Publisher: Leuven University Press

Published: 2007

Total Pages: 271

ISBN-13: 905867651X

DOWNLOAD EBOOK

"Love is joy with the accompanying idea of an external cause." Spinoza's definition of love manifests a major paradigm shift achieved by seventeenth-century Europe, in which the emotions, formerly seen as normative "forces of nature," were embraced by the new science of the mind.This shift has often been seen as a transition from a philosophy laden with implicit values and assumptions to a more scientific and value-free way of understanding human action. But is this rational approach really value-free? Today we tend to believe that values are inescapable, and that the descriptive-mechanical method implies its own set of values. Yet the assertion by Spinoza, Malebranche, Leibniz, and Enlightenment thinkers that love guides us to wisdom-and even that the love of a god who creates and maintains order and harmony in the world forms the core of ethical behavior-still resonates powerfully with us. It is, evidently, an idea Western culture is unwilling to relinquish.This collection of insightful essays offers a range of interesting perspectives on how the triumph of "reason" affected not only the scientific-philosophical understanding of the emotions and especially of love, but our everyday understanding as well.
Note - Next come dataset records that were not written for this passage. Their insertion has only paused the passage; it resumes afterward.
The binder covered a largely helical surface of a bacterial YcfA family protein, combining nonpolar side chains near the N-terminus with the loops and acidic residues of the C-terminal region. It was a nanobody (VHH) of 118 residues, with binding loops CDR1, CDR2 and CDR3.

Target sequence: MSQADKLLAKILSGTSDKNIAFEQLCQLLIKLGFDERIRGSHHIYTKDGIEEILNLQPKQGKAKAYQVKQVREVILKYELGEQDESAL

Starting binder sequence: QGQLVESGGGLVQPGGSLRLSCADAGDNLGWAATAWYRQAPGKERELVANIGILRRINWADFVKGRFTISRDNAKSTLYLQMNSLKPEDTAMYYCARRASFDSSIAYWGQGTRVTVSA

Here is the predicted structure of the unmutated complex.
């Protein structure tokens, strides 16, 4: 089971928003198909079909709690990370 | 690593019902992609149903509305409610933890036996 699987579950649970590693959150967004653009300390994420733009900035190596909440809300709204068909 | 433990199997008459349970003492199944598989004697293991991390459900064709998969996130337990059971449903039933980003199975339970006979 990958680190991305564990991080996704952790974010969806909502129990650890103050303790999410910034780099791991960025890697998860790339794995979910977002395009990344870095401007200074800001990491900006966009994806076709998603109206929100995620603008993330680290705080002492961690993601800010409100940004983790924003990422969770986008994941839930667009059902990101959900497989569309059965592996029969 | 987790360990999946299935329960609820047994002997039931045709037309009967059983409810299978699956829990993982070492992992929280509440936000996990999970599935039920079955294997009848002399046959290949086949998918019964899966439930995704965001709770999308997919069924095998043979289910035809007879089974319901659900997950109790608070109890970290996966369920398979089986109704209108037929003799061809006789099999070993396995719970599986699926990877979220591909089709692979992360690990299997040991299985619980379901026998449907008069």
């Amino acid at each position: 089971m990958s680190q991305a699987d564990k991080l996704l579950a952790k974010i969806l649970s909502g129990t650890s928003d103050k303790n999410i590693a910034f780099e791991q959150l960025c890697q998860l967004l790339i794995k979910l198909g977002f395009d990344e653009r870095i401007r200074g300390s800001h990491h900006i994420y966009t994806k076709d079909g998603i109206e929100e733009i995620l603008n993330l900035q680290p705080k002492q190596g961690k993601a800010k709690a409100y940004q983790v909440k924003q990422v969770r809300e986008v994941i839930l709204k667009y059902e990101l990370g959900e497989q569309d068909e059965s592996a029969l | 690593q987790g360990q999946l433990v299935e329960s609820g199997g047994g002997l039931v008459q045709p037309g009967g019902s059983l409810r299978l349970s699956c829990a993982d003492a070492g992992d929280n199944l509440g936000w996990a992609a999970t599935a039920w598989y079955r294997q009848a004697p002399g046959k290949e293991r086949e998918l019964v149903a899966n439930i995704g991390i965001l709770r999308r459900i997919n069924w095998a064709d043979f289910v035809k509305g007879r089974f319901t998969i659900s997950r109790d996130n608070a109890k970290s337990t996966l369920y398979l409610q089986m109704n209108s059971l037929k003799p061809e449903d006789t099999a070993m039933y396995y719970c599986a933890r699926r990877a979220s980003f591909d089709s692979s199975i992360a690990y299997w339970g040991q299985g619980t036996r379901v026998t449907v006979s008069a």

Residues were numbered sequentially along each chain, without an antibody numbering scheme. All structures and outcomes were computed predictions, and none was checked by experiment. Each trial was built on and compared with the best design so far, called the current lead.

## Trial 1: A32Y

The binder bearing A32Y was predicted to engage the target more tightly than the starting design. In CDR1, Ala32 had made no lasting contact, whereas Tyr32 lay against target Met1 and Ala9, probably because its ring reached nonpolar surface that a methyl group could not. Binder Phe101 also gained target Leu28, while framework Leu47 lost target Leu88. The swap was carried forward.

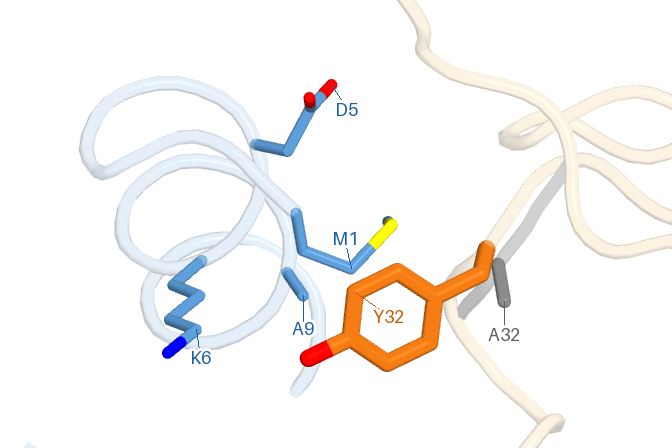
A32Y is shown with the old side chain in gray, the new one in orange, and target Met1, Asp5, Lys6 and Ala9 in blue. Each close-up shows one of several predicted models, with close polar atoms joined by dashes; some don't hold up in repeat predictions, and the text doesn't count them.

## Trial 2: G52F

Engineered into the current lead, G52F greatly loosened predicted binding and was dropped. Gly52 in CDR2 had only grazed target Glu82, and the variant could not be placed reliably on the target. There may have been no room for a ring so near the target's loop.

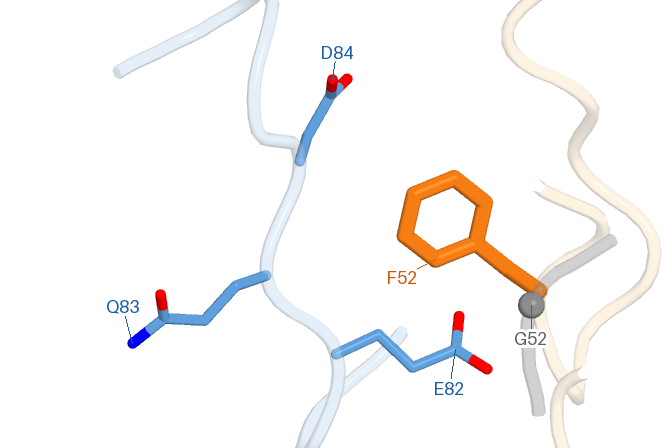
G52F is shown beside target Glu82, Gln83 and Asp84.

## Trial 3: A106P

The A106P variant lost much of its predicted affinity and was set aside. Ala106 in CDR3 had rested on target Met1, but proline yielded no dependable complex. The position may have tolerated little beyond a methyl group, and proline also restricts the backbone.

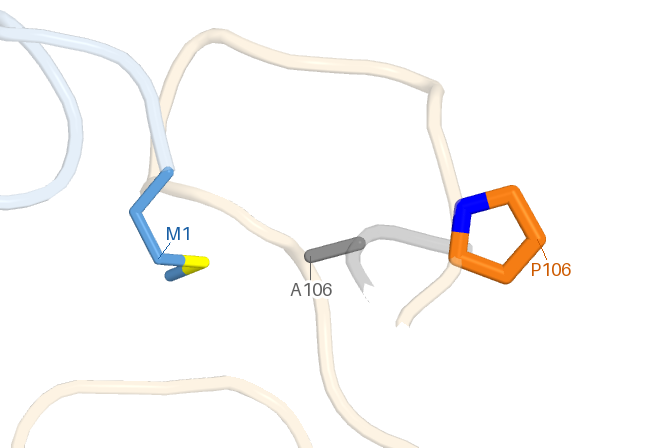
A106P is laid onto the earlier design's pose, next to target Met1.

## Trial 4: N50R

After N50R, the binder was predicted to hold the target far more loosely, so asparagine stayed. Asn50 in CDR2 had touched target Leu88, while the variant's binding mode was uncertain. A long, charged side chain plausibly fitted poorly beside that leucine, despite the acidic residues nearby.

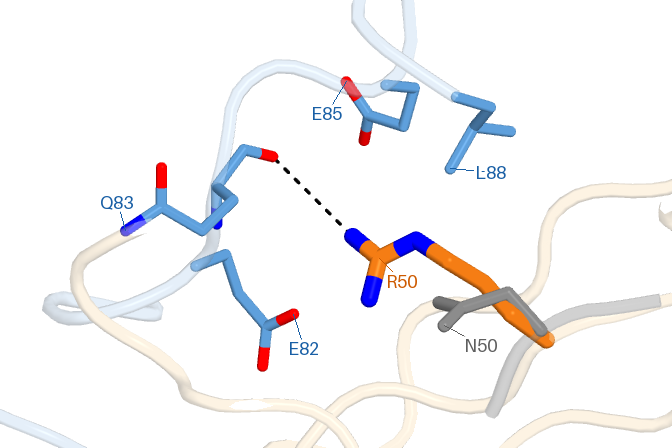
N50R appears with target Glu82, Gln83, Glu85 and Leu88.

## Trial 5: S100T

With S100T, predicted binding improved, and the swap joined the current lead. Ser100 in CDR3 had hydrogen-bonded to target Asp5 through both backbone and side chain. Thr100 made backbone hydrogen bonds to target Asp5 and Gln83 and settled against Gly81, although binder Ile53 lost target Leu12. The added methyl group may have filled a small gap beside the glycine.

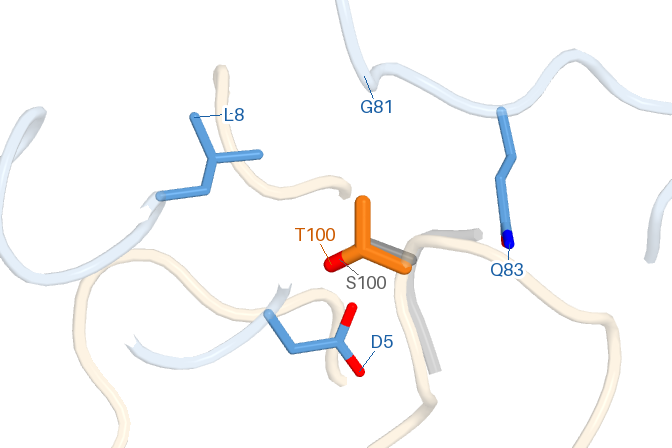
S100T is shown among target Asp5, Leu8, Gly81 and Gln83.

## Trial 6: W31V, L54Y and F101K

English Prose of the Seventeenth Century 1590-1700

English Prose of the Seventeenth Century 1590-1700

Author: Roger Pooley

Publisher: Routledge

Published: 2014-06-06

Total Pages: 338

ISBN-13: 1317901584

DOWNLOAD EBOOK

This is the first book-length history of the range of seventeenth-century English prose writing. Roger Pooley's study begins with narrative, ranging from the fiction of Bunyan and Aphra Behn to the biographical and autobiographical work of Aubrey and Pepys. Further sections consider religious prose from the hugely influential Authorised Version to Donne's sermons, the political writing of figures as diverse as Milton, Hobbes, Locke and Marvell, cornucopian texts and the writings of the new scientists from Bacon to Newton. At a time when the boundaries of the `canon' are being increasingly revised, this is not only a major survey of a series of great works of literature, but also a fascinating social history and a guide to understanding the literature of the period as a whole.